» **Exercise brief**
Find the lines in these entries that include the word "acid" and state how many there are, with no other words.

» **Material for the task**
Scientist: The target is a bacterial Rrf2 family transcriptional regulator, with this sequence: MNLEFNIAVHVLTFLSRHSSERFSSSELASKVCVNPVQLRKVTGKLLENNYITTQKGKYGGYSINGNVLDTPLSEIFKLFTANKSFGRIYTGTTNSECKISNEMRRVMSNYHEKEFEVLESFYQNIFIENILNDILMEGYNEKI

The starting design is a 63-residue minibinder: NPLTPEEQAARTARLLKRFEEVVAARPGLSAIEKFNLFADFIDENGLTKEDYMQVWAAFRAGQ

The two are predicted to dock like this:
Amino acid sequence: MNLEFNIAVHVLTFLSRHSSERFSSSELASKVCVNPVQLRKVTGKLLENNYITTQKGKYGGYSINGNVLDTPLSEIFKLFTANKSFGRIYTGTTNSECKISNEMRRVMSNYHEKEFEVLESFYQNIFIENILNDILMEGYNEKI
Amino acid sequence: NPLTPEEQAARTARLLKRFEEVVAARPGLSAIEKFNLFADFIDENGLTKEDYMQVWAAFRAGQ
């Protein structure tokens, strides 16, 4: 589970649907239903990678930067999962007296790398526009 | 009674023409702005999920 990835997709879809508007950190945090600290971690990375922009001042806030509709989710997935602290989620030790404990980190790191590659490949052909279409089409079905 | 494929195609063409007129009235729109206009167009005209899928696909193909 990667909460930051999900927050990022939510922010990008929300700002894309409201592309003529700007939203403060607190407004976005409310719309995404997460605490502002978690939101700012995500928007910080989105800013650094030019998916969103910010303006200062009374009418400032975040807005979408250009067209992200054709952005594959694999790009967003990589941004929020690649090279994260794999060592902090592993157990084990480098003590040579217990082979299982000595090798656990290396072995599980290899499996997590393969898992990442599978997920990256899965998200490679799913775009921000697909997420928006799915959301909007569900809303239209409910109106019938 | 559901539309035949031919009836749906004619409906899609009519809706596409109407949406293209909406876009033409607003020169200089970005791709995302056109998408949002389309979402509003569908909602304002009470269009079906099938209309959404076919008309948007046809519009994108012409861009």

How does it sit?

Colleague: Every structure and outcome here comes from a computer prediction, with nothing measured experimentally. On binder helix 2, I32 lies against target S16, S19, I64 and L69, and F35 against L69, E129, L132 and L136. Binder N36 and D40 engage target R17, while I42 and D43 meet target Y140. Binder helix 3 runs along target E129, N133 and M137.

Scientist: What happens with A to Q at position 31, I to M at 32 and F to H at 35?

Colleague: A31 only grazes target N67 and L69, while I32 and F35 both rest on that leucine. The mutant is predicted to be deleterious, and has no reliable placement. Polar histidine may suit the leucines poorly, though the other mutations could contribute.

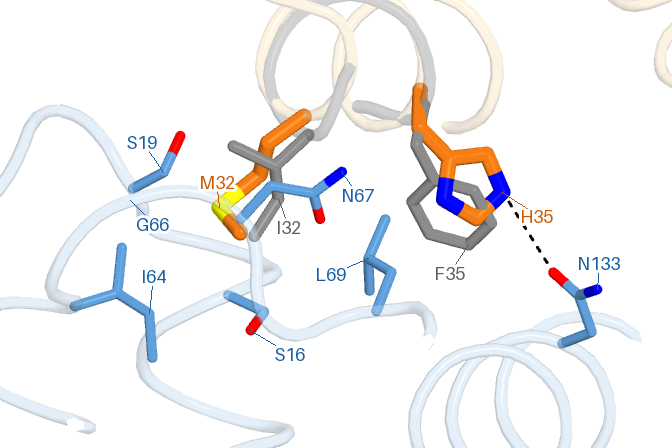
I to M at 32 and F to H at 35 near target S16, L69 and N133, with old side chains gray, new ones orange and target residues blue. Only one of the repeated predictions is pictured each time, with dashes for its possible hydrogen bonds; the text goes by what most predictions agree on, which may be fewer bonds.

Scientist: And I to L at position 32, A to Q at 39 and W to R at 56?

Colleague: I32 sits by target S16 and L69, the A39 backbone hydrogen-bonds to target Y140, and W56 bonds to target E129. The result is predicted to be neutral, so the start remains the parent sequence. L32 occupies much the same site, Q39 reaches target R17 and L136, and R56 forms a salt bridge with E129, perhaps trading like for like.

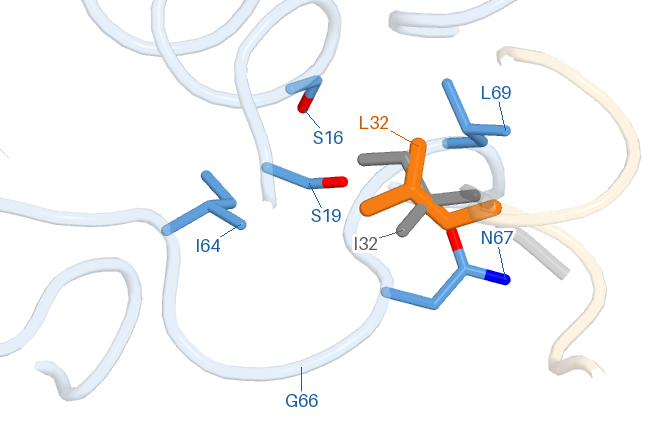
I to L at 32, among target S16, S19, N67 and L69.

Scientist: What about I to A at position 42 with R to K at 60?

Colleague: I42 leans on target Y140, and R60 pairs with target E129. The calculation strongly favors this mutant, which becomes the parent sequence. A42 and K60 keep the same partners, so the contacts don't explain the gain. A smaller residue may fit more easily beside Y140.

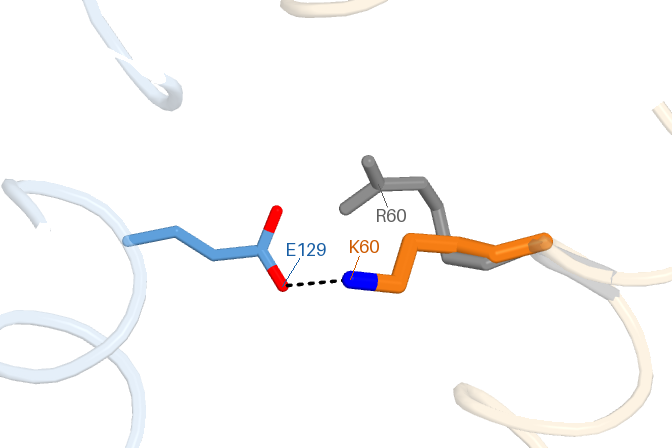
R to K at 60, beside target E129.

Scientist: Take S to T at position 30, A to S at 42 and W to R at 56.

» **Exercise solution**
2